Ne nous attardons pas sur des détails superflus; le superficiel n'est pas forcément mon fort !
Mon teint, mes sourcils et un coup de mascara feront l'affaire. Peut-être devrais-je couvrir mes cheveux ?
J'enroule sans grand intérêt ce foulard kamel qu'elle a eu la gentillesse de m'offrir; autant lui faire plaisir autant qu'elle l'a fait pour moi.
La porte sonne; les rumeurs sont bonnes !
Ma mère ouvre le temps que je dose le sucre dans cette foutue théière et installe notre invitée ainsi que son fils dans le salon. Sans plus attendre, accompagnée de mon plateau je leur dit bonjour. Elle a l'air d'avoir repris des couleurs, tellement belle. Joue rosée mais si pâle à la fois... on en voit pas deux des comme elle. Je lui serre tout de même un verre de thé, elle doit avoir si froid; un temps glacial tout comme ce qui me sert de cœur. On l'a laissé froid, le rayon de soleil de mes jours à prit congés.

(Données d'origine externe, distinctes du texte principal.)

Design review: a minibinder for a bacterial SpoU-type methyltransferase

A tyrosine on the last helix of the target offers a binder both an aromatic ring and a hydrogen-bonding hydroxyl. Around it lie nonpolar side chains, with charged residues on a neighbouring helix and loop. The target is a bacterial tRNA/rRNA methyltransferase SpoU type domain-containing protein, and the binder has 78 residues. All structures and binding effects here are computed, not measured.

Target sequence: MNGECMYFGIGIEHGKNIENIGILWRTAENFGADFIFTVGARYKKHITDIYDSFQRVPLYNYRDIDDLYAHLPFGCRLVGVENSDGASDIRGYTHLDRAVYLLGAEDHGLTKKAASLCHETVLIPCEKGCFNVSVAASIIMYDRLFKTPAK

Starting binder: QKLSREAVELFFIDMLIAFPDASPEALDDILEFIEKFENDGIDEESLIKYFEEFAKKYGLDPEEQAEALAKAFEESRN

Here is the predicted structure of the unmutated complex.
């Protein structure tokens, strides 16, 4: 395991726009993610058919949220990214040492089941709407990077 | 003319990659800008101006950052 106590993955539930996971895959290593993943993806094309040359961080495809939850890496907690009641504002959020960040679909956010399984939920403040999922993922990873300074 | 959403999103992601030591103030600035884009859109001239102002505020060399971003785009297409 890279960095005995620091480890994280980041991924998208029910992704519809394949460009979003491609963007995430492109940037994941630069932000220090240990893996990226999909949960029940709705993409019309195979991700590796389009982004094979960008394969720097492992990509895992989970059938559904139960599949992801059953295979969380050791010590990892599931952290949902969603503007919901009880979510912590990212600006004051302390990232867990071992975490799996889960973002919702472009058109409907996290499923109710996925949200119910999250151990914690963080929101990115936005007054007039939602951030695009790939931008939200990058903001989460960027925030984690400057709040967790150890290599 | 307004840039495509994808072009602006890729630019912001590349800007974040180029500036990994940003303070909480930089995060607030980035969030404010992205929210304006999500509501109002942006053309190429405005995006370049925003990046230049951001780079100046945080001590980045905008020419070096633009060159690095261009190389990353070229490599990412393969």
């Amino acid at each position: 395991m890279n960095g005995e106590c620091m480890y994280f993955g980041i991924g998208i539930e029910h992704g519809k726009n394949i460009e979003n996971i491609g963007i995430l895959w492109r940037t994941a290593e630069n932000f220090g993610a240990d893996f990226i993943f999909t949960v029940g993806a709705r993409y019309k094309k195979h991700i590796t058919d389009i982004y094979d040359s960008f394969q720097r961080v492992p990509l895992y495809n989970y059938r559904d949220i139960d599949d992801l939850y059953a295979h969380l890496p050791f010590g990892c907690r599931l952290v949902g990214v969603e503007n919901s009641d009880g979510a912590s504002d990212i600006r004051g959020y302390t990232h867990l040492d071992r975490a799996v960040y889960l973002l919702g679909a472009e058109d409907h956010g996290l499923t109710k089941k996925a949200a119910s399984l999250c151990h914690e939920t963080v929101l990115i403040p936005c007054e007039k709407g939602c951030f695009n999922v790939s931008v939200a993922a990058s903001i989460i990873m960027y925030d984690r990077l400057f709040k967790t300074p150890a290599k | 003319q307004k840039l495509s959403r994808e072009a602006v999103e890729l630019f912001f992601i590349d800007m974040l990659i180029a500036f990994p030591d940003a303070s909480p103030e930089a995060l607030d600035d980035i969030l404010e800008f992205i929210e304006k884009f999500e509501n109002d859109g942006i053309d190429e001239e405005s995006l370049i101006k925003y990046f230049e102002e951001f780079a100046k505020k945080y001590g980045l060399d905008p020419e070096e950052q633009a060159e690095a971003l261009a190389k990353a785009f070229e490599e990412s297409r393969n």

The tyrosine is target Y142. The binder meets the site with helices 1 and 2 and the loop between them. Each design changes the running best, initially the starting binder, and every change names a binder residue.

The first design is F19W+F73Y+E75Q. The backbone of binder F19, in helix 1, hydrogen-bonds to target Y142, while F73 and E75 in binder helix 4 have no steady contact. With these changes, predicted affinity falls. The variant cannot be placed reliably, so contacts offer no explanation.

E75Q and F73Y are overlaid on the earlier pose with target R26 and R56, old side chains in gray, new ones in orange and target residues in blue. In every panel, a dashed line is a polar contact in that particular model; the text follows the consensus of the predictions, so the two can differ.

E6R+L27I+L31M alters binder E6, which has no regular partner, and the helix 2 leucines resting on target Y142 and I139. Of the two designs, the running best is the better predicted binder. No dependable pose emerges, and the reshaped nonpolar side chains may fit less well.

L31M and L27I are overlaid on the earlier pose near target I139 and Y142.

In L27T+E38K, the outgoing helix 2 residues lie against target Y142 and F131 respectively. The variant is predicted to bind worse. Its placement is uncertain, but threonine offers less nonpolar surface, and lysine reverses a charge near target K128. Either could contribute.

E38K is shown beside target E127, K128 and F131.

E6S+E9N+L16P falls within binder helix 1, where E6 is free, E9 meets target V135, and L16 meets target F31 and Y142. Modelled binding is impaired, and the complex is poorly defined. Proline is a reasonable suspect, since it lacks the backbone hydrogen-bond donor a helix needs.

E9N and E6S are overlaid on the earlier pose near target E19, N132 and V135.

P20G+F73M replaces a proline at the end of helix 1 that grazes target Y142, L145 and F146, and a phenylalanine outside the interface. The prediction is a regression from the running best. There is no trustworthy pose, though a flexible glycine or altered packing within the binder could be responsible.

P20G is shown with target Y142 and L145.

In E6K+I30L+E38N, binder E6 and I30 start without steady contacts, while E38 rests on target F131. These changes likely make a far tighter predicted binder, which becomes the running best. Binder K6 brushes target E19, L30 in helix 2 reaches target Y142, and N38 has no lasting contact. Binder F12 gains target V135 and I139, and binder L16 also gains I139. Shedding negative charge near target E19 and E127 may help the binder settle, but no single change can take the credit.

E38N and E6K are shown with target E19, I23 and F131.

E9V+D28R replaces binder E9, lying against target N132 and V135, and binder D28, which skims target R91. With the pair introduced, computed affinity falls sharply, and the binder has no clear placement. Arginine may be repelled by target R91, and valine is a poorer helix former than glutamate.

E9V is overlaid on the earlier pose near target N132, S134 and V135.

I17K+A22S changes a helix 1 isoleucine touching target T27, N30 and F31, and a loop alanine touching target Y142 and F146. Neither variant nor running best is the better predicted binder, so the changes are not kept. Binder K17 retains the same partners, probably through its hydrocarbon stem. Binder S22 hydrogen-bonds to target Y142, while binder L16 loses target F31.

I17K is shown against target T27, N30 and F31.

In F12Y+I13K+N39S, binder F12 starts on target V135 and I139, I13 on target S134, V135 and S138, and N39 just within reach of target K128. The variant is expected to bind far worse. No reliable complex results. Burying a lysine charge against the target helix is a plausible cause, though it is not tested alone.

La conversation va bon train; les sujets fusent entre nous. Le nouveau travail de maman, les notes du petit, le thé un peu trop sucré, le foulard qui paraît-il m'irait si bien, mon père... mon père.

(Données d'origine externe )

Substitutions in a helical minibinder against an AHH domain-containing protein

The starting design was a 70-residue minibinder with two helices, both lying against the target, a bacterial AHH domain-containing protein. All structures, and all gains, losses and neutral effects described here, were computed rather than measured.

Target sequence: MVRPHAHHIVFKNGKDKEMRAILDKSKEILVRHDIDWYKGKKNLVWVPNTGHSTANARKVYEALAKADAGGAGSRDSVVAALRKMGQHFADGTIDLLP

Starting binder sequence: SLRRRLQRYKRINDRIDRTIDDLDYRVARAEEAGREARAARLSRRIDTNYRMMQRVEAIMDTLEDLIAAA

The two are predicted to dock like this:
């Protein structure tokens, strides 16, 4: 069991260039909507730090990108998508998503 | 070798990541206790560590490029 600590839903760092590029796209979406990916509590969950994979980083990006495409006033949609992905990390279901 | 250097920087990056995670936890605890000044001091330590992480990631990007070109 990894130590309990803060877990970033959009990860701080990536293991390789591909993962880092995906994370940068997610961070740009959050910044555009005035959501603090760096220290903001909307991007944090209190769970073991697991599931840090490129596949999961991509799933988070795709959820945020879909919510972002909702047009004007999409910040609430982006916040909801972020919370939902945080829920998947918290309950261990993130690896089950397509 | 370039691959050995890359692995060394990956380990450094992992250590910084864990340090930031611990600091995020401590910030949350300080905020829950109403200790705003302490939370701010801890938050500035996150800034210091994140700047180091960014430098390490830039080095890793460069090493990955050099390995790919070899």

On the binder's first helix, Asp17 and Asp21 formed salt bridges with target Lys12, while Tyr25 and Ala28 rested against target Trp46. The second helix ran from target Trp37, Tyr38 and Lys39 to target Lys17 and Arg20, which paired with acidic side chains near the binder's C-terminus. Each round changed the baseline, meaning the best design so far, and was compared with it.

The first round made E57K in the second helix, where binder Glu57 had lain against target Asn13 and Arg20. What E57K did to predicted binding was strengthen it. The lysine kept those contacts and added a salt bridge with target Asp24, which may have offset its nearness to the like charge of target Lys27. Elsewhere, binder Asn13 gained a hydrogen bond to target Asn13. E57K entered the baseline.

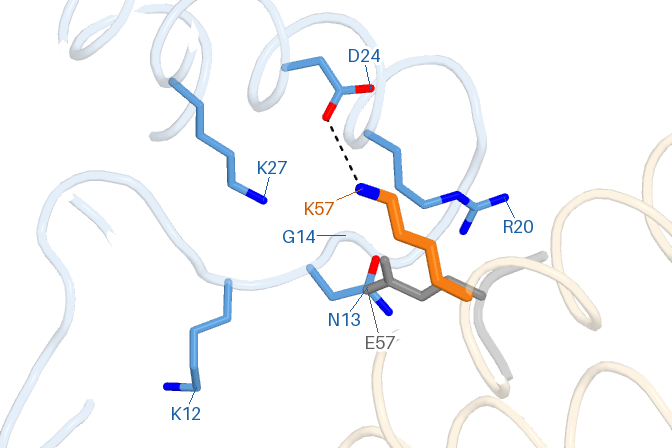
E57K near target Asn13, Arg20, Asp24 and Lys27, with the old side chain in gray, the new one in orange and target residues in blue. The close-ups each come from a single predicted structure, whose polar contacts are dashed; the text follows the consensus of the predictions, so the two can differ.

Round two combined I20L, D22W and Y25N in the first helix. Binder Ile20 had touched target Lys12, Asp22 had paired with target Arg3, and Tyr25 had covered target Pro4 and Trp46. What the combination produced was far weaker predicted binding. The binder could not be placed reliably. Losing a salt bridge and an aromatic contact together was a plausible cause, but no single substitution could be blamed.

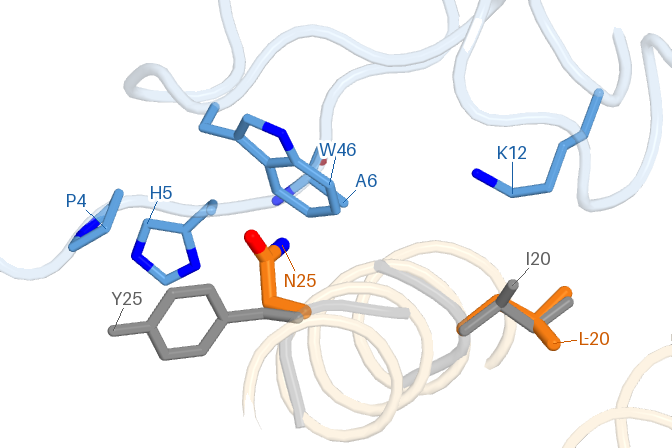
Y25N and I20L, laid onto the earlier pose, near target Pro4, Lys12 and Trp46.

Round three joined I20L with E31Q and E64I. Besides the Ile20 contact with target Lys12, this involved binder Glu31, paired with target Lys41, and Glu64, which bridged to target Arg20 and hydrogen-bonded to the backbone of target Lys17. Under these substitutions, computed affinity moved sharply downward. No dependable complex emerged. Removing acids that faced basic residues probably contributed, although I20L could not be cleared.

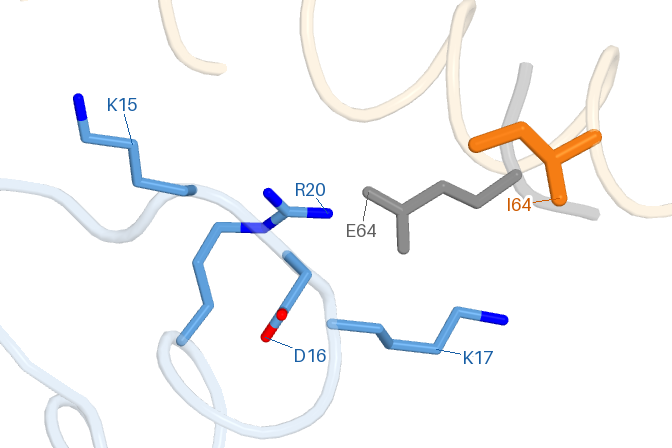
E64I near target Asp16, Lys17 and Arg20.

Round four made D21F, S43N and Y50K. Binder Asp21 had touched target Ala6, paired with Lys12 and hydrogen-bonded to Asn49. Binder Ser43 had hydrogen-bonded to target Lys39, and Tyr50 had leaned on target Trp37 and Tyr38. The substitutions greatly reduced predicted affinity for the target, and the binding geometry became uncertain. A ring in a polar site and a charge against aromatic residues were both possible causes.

Ça aurait dû être son anniversaire aujourd'hui, tant de souvenirs de ce jour si spécial avec lui. Il avait l'habitude de me dire que si je poussais la chansonnette il me ferait taire par tous les moyens, je n'ai jamais osé tenter la sentence. Dieu pouvait être en colère disait-il, j'ai toujours suivi ses conseils. Enfin presque.
Aqeel et moi fêtions cela à notre manière. Nous étions les rois pour imaginer des traditions plus loufoques les unes que les autres. Pour mon père, nous nous imaginions à son âge et écrivions quelques lignes destinées à l'autre pour lui expliquer les objectifs que nous nous imposerions. Il était drôle de voir que quelques unes de nos futures résolutions étaient résolues par mon cher papa, nous visions juste !
Avec qui vais-je le faire aujourd'hui ? Je vais devoir aviser seule. Pourquoi ne pas lui rendre visite pour l'occasion ? Ce serait un bon moyen de lui souhaiter sans que Dieu nous punissent. Oui, n'est-il pas conseillé de visiter les morts pour se rendre compte de ce qui nous attends ? Telle mère tel fils; elle voudrait me suivre dans mes intentions. C'est en groupe que nous nous rendons donc devant sa tombe.